*WHAT YOU HAVE TO DO*.
Tell how many lines in these records contain the string "near", with only the number as the reply.

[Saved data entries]
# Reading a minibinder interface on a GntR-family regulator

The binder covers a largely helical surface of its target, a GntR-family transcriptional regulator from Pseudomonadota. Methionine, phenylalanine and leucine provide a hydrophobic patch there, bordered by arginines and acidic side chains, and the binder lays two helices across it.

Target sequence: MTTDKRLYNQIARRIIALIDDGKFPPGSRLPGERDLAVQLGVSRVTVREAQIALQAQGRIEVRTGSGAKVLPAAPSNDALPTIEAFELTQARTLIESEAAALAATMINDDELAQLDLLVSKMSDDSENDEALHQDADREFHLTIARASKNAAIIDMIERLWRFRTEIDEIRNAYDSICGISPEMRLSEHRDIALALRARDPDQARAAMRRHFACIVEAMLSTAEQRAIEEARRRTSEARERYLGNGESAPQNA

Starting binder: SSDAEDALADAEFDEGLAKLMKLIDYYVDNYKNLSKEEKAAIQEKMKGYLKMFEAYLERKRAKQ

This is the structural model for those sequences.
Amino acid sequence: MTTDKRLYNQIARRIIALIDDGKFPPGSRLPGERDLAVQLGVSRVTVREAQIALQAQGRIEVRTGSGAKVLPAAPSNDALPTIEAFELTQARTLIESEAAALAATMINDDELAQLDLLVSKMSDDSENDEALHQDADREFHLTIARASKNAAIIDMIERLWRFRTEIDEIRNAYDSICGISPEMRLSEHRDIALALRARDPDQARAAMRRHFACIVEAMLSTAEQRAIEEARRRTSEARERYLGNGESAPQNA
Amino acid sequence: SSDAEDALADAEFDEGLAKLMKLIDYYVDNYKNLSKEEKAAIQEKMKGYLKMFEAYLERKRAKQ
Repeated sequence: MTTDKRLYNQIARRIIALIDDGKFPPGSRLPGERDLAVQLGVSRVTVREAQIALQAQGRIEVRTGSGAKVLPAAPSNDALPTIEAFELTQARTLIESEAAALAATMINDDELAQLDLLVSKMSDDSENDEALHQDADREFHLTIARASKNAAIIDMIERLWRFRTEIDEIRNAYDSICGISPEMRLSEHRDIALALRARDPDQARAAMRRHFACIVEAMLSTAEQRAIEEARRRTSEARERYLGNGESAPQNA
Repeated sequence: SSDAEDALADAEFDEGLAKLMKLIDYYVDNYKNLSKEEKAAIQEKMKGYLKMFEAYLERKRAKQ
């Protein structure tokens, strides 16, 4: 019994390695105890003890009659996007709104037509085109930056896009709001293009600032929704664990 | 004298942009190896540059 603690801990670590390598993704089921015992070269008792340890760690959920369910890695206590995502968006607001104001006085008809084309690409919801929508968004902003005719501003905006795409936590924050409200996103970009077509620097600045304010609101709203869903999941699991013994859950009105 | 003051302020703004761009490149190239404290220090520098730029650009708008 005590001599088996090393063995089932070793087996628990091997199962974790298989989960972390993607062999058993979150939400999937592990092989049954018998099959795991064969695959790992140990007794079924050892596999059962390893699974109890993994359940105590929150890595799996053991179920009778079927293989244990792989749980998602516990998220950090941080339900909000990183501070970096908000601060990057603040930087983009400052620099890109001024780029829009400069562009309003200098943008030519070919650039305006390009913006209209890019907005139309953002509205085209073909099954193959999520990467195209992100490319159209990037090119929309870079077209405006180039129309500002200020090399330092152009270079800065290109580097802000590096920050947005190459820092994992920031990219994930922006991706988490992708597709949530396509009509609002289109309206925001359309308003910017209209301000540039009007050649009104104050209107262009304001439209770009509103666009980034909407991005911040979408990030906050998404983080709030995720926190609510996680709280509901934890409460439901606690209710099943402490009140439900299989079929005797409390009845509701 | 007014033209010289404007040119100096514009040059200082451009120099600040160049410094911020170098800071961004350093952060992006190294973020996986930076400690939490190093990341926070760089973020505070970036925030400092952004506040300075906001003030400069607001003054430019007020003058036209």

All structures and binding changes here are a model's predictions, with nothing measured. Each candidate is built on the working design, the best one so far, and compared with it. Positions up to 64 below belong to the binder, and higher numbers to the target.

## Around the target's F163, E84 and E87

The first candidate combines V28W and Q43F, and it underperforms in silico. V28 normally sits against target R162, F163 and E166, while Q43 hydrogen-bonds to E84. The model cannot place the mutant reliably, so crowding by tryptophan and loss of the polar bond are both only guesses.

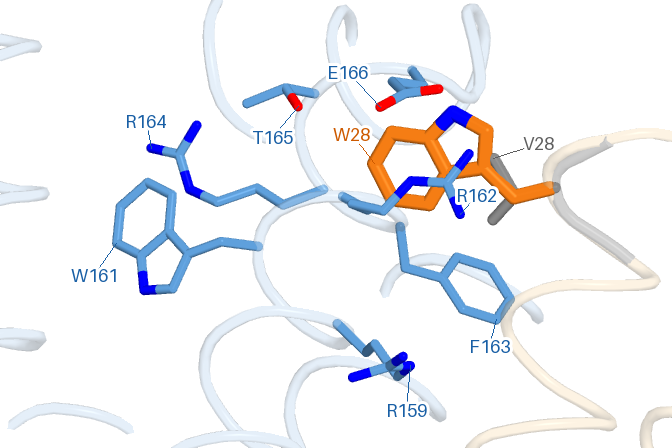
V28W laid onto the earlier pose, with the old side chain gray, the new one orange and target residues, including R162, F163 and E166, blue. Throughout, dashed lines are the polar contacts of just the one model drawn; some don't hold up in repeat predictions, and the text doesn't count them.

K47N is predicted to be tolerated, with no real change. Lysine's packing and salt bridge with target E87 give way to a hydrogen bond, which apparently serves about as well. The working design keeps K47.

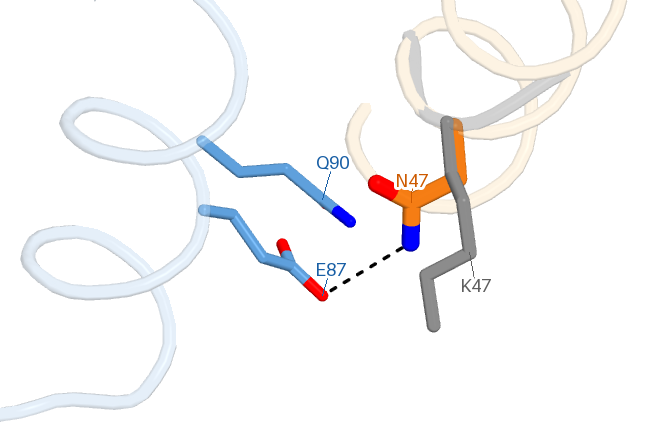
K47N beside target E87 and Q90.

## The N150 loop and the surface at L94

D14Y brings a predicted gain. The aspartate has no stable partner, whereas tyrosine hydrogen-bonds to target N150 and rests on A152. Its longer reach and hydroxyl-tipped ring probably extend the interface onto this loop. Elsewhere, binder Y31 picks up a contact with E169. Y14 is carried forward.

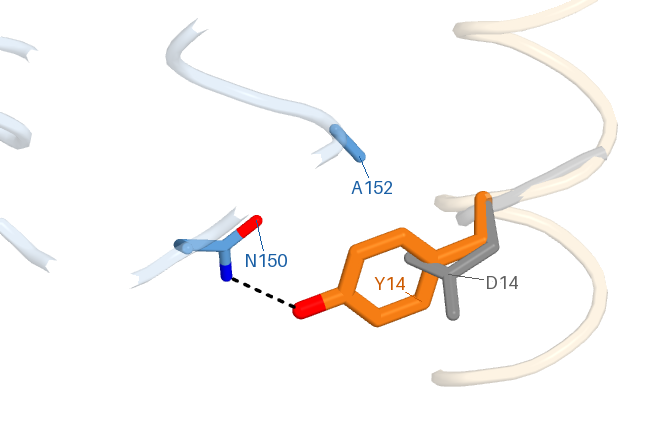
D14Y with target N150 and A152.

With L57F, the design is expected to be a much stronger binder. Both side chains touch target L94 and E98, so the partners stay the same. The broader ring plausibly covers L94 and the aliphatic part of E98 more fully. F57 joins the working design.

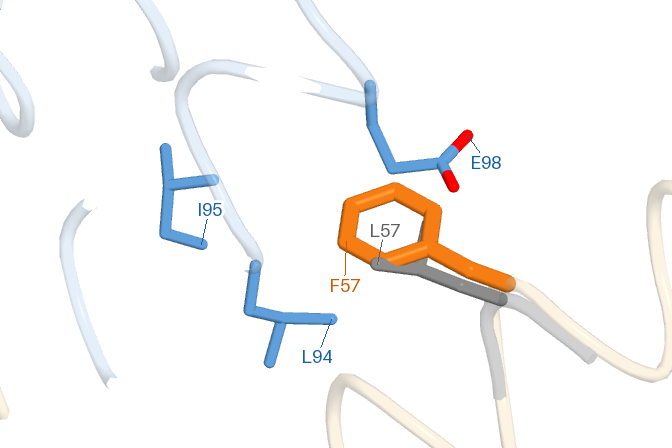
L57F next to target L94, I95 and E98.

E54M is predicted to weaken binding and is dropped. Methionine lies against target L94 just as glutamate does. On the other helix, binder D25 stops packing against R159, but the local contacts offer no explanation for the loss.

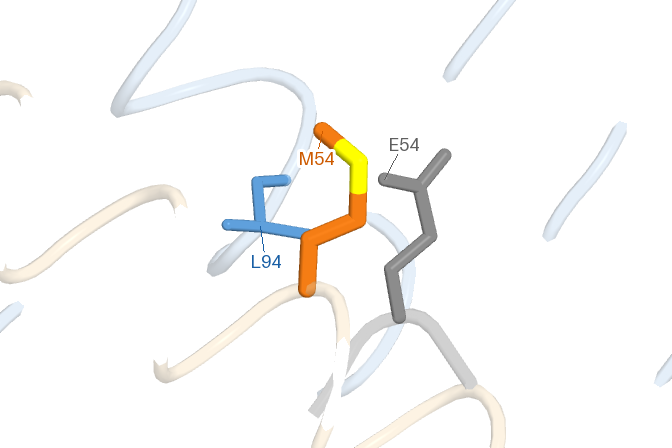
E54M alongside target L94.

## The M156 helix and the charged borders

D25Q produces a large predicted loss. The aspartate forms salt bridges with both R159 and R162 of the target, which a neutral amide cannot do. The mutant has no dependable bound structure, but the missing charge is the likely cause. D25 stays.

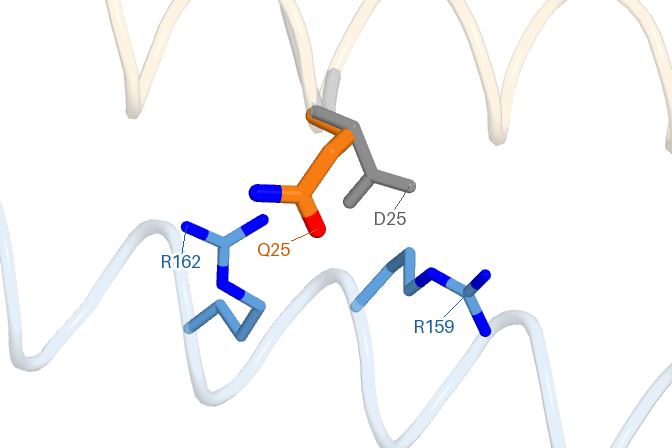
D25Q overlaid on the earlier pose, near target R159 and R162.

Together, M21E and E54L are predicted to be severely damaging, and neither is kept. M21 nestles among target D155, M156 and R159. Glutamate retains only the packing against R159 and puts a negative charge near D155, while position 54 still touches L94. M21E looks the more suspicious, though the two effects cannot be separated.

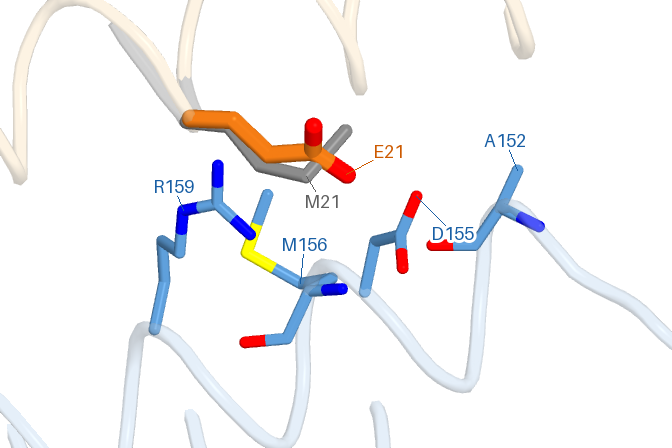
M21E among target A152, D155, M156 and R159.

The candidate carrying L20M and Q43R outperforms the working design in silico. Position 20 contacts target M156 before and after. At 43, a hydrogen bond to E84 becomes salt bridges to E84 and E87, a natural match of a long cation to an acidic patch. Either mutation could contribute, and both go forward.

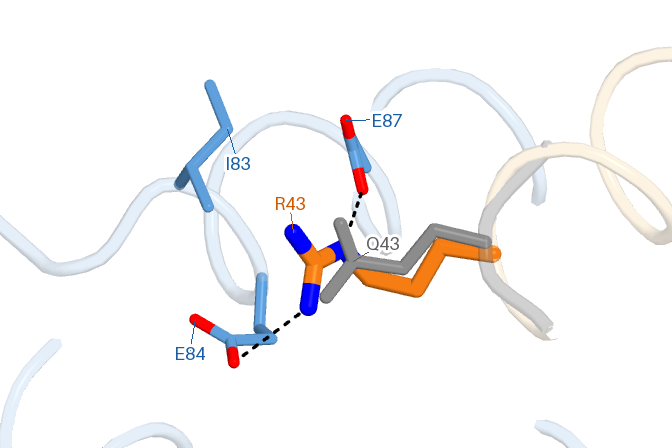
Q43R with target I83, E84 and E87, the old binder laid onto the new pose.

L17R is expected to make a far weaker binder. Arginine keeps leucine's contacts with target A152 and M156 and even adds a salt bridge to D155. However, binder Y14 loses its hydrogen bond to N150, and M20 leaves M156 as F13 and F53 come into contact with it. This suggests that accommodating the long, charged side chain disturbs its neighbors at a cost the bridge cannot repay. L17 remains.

*WRITTEN ANSWER*.
2